Pierattoni emphasized that it’s her employees—her team, as she calls them—who have made this annual opportunity a reality for the local favorite.
“I’d like to emphasize that it’s a huge team effort,” she said. “I couldn’t do it without my staff, and I have an incredible staff. Here’s an example: Last year, we lost one of our main cooks who comes in (from out of town) just to work this event. He couldn’t make it because his daughter became seriously ill. But it was amazing that, within 24 hours, we had a solution, because the rest of the staff just pulled together and said, ‘We’re going to make it happen.’

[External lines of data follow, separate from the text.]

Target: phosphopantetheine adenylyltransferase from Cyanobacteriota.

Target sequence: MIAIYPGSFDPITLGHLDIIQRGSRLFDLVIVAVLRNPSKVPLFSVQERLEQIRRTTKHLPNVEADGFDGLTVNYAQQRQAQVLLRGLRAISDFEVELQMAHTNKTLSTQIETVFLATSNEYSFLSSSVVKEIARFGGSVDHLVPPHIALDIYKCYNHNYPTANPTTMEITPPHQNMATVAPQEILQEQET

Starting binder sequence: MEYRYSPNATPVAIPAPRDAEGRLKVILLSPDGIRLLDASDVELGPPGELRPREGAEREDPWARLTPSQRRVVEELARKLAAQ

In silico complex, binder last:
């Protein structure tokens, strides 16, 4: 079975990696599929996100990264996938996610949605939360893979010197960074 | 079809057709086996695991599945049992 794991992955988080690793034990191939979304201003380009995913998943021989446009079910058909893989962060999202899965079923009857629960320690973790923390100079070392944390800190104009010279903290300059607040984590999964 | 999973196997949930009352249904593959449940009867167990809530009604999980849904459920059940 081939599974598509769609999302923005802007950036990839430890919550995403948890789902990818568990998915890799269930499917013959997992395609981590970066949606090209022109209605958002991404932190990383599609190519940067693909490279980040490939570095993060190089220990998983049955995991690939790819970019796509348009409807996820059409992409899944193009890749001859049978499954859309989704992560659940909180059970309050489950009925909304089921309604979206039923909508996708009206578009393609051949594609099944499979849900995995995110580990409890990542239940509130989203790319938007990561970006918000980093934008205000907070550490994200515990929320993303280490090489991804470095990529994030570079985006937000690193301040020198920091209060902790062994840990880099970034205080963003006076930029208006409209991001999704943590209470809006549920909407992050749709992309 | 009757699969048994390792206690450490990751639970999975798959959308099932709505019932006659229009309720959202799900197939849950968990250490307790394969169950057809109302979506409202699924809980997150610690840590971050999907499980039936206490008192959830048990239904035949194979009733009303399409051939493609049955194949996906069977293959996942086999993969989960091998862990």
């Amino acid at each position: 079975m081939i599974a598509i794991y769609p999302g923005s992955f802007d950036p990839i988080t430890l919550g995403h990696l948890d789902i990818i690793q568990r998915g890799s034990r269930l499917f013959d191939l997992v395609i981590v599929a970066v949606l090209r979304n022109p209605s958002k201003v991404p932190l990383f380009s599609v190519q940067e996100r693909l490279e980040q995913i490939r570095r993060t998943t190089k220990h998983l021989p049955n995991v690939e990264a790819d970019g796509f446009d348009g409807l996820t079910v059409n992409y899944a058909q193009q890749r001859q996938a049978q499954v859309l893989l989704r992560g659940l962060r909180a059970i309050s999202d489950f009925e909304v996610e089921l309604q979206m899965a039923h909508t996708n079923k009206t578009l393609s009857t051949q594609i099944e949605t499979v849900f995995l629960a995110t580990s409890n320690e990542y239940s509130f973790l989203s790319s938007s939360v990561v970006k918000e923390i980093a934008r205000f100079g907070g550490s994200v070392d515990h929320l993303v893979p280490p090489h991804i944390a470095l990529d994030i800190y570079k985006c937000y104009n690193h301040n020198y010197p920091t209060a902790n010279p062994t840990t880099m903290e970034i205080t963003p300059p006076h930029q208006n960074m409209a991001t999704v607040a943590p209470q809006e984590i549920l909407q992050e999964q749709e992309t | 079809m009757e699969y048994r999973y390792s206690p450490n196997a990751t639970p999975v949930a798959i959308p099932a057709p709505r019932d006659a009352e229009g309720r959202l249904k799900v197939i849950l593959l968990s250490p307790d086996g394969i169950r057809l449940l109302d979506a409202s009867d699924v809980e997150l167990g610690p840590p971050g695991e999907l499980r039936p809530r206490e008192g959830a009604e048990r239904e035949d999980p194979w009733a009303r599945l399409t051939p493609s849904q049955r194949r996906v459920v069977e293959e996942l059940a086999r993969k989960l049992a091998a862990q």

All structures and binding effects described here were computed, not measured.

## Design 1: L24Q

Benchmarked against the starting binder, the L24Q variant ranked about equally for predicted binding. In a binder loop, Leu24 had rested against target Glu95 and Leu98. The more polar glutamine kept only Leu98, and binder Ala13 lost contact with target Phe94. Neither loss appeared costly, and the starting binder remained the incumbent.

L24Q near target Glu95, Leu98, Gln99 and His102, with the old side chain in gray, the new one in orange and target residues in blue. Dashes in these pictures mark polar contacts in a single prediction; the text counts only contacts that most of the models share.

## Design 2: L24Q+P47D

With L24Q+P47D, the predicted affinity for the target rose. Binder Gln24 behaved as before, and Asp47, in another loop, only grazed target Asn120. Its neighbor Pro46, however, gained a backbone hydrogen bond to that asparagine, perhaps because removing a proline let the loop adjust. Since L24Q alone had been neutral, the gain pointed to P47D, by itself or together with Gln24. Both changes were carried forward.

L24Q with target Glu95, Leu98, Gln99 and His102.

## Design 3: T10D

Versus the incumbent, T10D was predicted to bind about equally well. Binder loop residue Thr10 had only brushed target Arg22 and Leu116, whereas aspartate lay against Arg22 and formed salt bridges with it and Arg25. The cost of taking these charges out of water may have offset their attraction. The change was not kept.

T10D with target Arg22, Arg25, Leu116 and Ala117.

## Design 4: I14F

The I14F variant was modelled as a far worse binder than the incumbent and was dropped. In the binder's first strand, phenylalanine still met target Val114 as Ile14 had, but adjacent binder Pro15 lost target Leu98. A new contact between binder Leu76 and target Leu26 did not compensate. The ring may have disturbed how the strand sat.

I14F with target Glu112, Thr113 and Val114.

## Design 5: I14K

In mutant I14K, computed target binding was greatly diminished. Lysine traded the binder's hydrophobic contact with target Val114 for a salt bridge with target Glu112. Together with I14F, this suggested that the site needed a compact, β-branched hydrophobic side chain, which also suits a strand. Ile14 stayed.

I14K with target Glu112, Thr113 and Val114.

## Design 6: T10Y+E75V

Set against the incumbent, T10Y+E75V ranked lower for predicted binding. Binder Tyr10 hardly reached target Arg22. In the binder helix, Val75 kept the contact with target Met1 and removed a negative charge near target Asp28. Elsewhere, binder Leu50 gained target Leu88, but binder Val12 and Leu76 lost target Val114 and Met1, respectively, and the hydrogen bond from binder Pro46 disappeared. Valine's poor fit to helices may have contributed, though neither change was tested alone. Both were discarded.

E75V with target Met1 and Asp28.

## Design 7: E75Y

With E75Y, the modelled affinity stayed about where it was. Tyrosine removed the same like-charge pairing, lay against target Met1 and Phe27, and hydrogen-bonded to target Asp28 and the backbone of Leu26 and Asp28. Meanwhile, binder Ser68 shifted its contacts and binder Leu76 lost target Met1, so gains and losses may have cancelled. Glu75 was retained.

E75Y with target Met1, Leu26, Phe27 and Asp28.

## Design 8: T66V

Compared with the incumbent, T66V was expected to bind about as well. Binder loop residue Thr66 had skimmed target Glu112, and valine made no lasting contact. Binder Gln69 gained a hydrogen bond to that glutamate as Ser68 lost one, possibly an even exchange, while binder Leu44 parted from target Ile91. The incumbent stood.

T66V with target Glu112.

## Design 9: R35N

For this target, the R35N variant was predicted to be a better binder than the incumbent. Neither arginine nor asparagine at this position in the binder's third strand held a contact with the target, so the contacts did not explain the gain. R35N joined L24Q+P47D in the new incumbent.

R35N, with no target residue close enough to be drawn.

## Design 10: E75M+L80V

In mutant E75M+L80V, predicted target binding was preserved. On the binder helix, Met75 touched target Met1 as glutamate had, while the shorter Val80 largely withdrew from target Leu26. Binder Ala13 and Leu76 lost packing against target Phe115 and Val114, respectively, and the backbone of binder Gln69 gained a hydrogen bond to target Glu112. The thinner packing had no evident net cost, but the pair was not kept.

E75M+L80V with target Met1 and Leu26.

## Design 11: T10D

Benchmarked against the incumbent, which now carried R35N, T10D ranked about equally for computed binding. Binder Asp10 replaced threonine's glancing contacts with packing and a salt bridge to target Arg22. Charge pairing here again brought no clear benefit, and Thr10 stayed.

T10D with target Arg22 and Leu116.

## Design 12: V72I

“I don’t want to be cocky, but we’re in a class of our own,” Pierattoni added. “You know that we were the only all-girl team out there. We’re a mother-daughter team, and I did take a lot of satisfaction and pride from that.”
Pierattoni’s daughter, Lea Tubberville, is an integral part of the family business operations. Her husband, Piero, passed away less than two years ago.

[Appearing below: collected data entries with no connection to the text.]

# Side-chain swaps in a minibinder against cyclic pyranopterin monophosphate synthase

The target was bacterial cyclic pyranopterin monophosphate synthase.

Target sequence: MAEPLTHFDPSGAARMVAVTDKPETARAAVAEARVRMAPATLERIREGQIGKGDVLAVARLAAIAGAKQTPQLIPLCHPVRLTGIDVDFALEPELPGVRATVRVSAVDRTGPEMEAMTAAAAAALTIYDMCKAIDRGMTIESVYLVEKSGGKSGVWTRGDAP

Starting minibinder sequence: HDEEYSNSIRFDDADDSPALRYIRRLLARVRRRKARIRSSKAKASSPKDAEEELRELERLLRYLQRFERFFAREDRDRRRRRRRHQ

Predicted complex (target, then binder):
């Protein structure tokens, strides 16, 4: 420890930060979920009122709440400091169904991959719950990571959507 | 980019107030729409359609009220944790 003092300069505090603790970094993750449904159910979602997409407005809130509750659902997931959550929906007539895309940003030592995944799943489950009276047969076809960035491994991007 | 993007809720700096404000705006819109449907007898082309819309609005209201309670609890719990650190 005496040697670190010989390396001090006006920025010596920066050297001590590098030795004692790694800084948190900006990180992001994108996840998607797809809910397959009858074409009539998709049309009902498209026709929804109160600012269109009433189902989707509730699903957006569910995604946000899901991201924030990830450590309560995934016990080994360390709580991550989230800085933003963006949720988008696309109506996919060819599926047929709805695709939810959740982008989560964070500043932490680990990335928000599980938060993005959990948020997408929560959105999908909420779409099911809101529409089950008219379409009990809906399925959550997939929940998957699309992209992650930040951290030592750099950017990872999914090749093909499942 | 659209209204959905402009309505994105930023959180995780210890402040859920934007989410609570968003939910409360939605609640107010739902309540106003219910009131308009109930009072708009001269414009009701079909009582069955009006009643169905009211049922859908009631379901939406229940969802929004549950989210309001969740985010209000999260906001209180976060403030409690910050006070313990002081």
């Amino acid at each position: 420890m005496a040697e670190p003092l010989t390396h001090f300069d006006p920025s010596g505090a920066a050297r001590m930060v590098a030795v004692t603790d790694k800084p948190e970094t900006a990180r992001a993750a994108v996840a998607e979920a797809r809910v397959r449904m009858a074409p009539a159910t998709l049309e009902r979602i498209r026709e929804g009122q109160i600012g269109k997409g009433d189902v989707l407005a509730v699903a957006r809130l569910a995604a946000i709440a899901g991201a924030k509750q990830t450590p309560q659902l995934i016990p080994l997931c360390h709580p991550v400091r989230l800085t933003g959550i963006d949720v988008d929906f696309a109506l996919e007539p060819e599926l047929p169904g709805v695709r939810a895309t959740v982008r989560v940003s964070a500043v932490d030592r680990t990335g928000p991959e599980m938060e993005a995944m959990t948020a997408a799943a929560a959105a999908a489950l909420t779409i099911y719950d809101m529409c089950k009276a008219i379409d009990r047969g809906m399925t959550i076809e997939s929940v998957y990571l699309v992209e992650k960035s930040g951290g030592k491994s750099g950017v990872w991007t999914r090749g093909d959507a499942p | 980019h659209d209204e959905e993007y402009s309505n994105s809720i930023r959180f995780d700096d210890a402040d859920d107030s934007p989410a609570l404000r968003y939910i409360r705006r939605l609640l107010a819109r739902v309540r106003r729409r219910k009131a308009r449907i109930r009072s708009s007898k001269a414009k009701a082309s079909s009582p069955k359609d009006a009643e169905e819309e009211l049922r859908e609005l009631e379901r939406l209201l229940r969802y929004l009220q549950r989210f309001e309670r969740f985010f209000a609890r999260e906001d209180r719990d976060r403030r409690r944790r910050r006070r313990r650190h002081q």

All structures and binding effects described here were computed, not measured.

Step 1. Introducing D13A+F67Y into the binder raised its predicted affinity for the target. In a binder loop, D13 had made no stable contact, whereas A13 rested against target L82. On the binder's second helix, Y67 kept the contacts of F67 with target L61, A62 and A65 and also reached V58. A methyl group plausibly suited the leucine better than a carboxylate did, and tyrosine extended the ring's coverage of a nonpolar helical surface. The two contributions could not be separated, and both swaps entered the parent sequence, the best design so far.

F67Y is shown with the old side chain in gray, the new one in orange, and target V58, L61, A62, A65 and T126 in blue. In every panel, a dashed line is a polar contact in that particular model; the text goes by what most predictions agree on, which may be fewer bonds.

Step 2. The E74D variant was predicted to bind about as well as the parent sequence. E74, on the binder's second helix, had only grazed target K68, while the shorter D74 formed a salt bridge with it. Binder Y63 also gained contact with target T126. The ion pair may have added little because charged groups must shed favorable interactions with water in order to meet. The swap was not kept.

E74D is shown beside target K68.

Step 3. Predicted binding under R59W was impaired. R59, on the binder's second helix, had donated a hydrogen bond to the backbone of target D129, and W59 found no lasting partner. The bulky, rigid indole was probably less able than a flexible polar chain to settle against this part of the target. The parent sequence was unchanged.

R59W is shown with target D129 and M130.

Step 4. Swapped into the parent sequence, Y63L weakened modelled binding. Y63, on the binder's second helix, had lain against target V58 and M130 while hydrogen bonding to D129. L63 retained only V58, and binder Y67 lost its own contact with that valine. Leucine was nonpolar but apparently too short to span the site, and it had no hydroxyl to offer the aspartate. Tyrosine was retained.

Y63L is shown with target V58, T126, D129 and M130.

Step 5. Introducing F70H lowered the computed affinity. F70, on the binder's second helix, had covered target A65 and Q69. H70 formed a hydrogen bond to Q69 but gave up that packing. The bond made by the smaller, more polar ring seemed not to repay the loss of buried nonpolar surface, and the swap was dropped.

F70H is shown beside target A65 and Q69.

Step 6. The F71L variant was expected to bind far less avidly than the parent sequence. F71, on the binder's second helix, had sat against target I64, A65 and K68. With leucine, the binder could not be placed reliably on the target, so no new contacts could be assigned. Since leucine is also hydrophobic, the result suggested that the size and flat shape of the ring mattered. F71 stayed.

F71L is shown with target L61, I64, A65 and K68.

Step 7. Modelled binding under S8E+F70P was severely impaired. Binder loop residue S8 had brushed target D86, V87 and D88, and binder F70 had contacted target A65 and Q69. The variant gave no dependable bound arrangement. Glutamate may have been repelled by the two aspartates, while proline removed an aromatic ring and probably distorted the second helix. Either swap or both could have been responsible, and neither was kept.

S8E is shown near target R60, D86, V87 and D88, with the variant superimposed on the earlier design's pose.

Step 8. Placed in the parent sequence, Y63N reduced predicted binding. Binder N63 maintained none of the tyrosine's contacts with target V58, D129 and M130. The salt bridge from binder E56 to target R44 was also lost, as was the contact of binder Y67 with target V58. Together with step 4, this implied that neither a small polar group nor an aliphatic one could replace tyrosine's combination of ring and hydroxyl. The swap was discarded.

“I run my restaurant with heart,” she said. “Even though I think we run a great business, the people I hire have heart, and everybody who works (with us) loves it.”
Before the tournament’s cancellation, Pierattoni expressed joy about her restaurant’s participation in the BNP Paribas Open.
“We serve like 10,000 people in the two weeks. It’s nuts!” Pierattoni said. “There’s a vibe out there that’s contagious. It’s exciting. It’s like being in a circus tent. I’ve never put on a circus, but I bet it’s kind of like the same thing, where everybody’s working together to make the show happen. I feel very honored and proud that we can be a part of it. We make good money out there, and not all places do. I think (the tournament) is happy to partner with us, and we’re happy to make it happen.”